22 ноября семь тамплиеров предстали перед комиссией. Первым был допрошен Жан де Мело из епархии Безансона, бывший тамплиером в течение десяти лет. Он был простодушным человеком, у которого ничего не удалось вызнать: "Так как господам комиссарам показалось, глядя на него и рассматривая его лицо, его жесты, его действия и его слова, что он очень прост, глуп или полоумен и они не стали продолжать с ним разговор, а убедили его пойти и увидеться с епископом Парижа, который обязан был принять беглых монахов в своей парижской епархии". Второй, Жерар де Ко, был не более полезен: "Когда его спросили, хочет ли он защищать орден, он наконец ответил, после долгих разговоров, что он простой рыцарь без лошади, оружия и земли, и не может, да и не знает, как защищать орден". Следующие свидетели защиты были того же порядка. Они даже не знали, что находятся там, чтобы защищать орден, и говорили, что они слишком просты для этого. Даже Гуго де Пейро отказывался от возможности защищать орден. В конце дня членам комиссии сообщили, что из провинции прибыли еще семь тамплиеров, и что прево приказал их арестовать. Он уже пытал двоих из них, чтобы выяснить, чем они там занимались. Когда их доставили в комиссию, они, казалось, потеряли память и отрицали, что пришли защищать орден. Все прошло идеально для королевской власти.

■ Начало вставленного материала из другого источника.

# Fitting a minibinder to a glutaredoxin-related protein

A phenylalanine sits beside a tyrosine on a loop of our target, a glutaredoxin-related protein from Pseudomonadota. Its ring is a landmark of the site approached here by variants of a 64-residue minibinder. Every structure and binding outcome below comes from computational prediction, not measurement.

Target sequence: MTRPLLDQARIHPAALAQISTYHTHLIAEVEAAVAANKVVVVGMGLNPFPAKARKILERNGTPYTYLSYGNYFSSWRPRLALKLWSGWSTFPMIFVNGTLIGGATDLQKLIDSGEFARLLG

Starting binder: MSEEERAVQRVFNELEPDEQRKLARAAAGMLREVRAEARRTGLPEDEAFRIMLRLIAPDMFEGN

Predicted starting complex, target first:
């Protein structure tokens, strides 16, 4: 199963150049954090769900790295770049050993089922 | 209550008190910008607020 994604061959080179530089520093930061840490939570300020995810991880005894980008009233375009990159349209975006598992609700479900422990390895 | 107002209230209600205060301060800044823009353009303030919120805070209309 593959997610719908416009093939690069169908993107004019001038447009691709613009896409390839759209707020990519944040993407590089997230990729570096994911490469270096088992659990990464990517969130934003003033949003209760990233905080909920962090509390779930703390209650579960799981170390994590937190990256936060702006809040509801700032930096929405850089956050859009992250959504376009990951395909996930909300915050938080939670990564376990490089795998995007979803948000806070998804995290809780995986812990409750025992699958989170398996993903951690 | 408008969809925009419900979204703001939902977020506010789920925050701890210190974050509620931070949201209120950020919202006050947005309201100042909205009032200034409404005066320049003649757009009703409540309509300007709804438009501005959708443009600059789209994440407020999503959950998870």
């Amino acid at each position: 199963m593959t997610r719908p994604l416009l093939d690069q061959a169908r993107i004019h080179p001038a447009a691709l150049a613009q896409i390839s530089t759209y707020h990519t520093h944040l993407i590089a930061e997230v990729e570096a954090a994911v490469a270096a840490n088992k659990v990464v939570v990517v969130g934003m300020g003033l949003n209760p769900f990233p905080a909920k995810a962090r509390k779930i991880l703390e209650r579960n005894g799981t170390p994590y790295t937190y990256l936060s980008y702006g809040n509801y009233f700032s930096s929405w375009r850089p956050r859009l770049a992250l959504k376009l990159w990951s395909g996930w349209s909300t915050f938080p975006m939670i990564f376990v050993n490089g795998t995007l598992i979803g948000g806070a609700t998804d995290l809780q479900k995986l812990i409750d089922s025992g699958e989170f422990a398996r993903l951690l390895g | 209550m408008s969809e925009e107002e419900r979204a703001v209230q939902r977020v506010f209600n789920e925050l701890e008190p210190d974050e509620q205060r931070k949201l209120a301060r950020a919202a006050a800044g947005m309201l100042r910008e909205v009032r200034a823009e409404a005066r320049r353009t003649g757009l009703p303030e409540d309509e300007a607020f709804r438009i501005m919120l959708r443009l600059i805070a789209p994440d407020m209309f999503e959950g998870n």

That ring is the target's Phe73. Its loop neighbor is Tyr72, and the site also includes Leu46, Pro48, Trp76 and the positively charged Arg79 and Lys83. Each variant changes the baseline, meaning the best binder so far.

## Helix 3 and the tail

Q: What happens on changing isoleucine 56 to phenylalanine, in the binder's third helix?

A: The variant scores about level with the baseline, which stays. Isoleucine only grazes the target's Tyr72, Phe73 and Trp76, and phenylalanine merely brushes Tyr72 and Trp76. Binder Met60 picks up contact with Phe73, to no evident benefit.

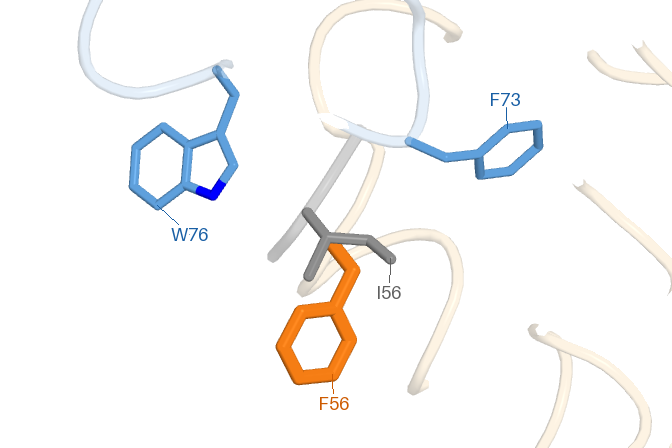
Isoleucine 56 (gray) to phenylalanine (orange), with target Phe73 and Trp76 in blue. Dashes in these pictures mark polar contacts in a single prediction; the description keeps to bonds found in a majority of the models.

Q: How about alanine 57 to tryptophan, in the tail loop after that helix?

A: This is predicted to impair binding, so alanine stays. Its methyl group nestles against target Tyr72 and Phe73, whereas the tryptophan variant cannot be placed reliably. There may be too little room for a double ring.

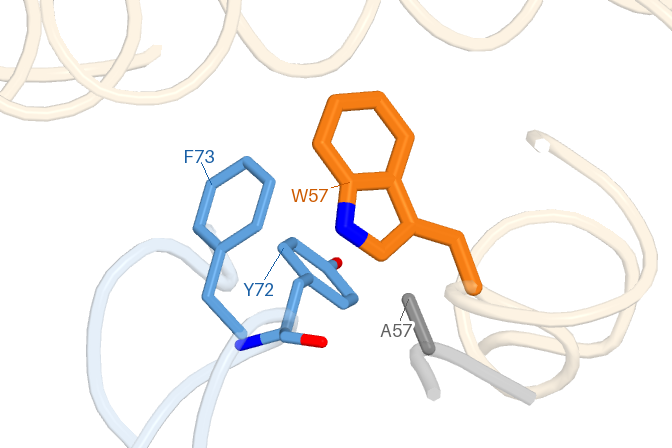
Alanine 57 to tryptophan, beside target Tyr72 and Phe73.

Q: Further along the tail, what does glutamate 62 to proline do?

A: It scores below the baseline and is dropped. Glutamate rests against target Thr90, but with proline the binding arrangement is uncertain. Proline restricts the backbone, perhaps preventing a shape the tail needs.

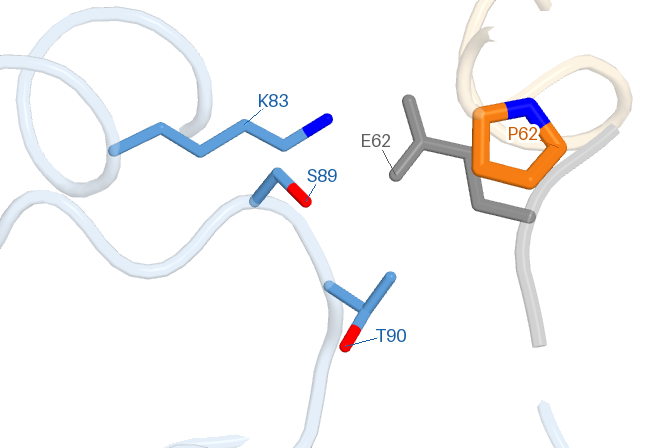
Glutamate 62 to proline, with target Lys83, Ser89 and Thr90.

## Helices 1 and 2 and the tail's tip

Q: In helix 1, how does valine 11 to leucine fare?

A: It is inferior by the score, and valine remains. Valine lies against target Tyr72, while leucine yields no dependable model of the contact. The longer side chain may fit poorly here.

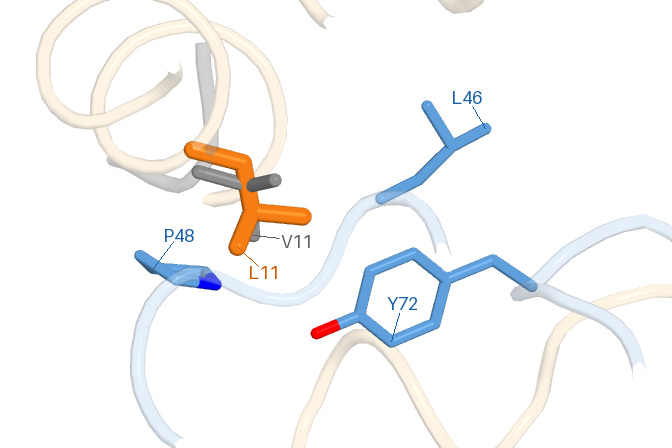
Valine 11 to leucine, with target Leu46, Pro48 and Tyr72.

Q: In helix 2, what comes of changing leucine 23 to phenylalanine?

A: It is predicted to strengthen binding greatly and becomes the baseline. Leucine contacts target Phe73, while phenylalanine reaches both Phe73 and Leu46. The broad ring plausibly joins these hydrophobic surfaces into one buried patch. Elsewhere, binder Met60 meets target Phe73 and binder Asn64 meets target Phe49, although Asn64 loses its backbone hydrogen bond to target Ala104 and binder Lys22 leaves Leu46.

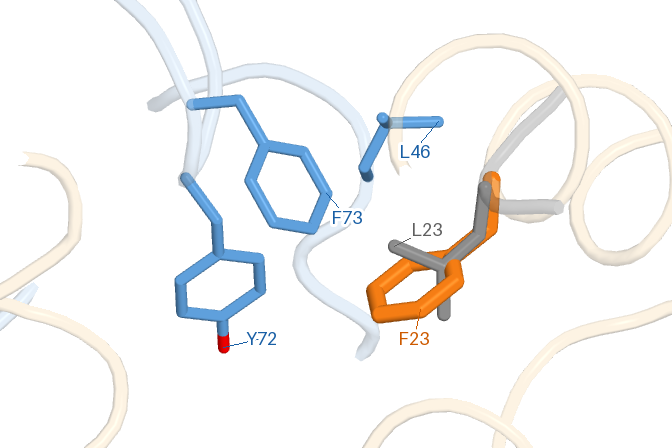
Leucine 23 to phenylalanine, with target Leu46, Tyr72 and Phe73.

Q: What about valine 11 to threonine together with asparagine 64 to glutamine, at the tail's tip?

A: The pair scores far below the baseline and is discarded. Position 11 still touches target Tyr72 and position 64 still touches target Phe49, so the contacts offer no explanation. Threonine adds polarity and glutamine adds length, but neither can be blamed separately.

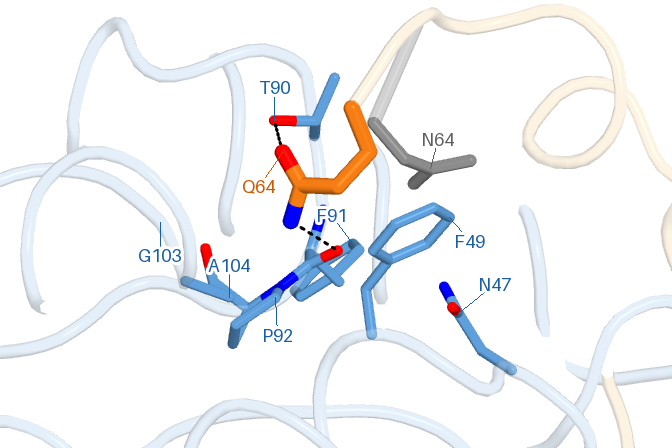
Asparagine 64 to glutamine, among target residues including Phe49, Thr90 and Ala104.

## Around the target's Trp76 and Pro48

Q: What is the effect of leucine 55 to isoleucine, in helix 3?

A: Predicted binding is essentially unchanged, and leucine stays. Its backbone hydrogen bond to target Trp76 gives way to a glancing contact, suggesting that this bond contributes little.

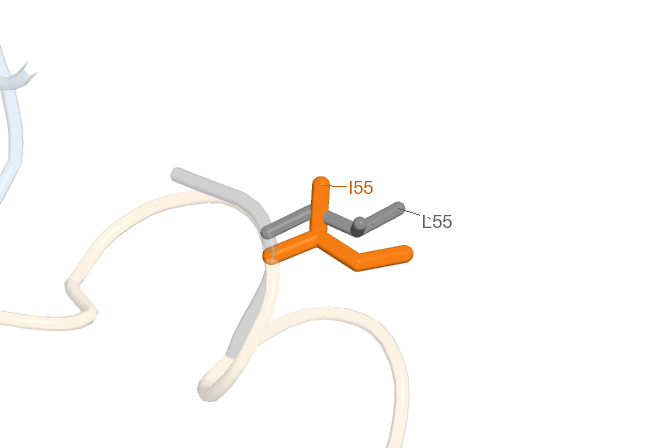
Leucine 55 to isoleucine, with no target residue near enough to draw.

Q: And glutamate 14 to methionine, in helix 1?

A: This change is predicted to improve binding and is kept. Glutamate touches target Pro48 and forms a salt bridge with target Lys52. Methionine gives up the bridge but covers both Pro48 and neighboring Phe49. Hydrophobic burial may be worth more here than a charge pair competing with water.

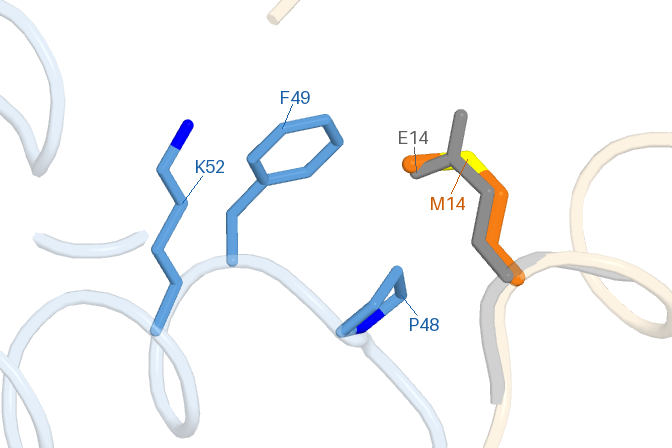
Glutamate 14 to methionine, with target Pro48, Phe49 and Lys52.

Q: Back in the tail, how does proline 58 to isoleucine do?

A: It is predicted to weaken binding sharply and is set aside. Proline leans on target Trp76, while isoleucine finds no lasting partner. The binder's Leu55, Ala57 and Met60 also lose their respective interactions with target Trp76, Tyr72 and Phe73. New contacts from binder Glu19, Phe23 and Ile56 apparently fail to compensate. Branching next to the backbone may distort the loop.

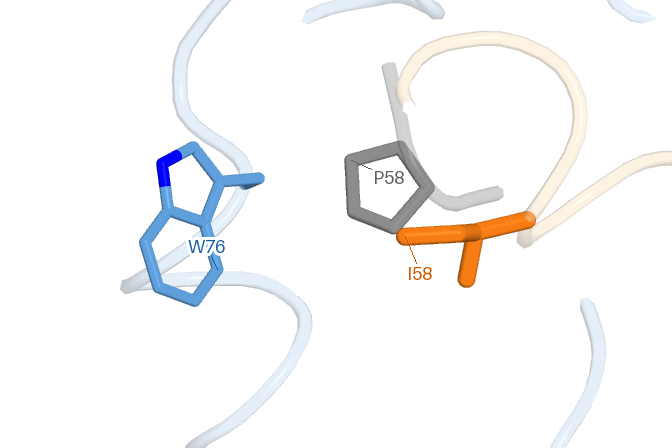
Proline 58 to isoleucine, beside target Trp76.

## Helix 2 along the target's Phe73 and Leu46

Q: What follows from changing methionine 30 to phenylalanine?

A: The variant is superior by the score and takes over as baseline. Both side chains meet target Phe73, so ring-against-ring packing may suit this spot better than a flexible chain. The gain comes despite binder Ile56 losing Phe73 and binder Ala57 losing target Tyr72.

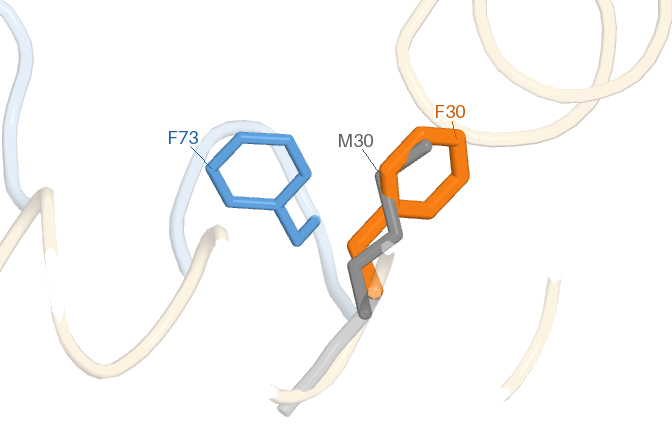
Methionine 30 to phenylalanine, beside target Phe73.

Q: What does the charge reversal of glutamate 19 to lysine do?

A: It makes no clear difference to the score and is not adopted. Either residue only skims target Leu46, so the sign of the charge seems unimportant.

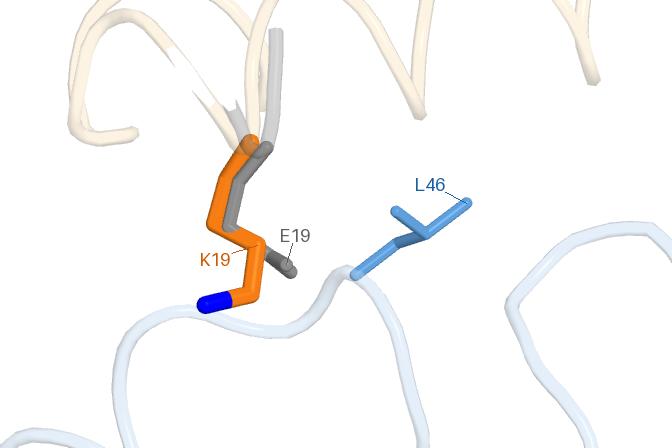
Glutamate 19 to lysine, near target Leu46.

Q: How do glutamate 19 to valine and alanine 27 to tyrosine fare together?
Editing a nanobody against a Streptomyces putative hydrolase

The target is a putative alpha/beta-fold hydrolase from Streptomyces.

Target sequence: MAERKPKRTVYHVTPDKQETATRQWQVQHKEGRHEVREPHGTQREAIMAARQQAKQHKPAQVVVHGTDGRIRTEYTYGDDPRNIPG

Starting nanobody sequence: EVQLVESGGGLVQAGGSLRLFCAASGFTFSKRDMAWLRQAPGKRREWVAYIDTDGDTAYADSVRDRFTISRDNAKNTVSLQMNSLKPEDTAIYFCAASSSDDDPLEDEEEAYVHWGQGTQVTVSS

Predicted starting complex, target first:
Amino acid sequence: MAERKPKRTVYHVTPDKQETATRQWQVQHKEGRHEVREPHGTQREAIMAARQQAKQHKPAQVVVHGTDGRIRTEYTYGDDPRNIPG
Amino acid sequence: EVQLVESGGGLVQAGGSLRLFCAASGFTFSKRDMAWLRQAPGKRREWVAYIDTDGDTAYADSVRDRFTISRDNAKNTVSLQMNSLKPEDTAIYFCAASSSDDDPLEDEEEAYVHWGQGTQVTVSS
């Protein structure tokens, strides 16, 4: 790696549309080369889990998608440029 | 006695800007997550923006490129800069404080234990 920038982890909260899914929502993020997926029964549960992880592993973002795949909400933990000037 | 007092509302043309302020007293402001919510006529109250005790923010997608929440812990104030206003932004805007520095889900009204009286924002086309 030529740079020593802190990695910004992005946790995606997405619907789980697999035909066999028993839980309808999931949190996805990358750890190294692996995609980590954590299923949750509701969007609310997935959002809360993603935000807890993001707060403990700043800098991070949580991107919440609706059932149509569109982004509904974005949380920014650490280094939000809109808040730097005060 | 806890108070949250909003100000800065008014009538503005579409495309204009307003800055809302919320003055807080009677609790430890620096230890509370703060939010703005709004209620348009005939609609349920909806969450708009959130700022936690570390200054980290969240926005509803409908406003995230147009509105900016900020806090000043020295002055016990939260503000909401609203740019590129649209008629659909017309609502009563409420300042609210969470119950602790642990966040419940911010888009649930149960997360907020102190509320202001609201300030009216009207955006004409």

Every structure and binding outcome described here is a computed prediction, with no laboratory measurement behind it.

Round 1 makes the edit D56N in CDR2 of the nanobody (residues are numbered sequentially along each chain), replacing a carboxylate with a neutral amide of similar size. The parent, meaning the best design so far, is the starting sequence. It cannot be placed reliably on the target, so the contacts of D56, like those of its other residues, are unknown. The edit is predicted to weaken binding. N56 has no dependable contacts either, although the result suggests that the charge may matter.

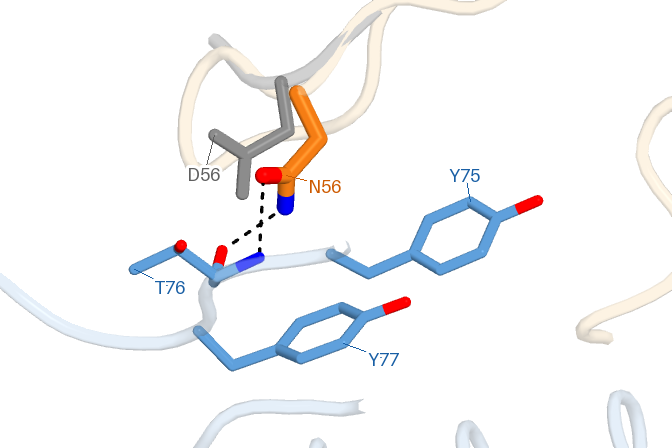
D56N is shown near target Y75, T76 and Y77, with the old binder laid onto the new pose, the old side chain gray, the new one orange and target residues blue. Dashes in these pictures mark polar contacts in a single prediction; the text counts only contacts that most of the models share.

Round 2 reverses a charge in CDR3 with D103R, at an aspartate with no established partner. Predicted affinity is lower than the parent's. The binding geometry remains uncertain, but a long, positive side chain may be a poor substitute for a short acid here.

26 ноября Жак де Моле все же решил выступить в защиту ордена. Но он колебался. Он чувствовал, что его долг — защищать орден, но считал себя неспособным к этому. "Поэтому он попросил помощи и совета в упомянутой защите, заявив, что хочет, чтобы правда о тех вещах, которые вменяются в вину упомянутому ордену, была известна не только тем, кто принадлежал к ордену, но и во всех частях света королям, принцам, прелатам, герцогам, графам и баронам". Члены комиссии согласились предоставить ему дополнительное время для подготовки защиты, но "просто, суммарно и без адвокатов". Ему зачитали материалы судебного процесса, включая его собственные признания, которые смутили его, а после состоялся оживленный обмен мнениями с членами комиссии. В этот момент явился Гийом де Плезиан, "но не по вызову упомянутых господ комиссаров, как они сами сказали". Он не должен был там находиться, поскольку допросы обычно проводились тайно, но он явно рыскал по коридорам, чтобы убедиться, что все идет в соответствии с пожеланиями властей. Его появление имело цель запугать Великого магистра, которому он дал "дружеский" совет: "Пусть он позаботится о том, чтобы не быть обвиненным или осужденным без причины". Расстроенный, Моле попросил двухдневную отсрочку, которая была ему предоставлена.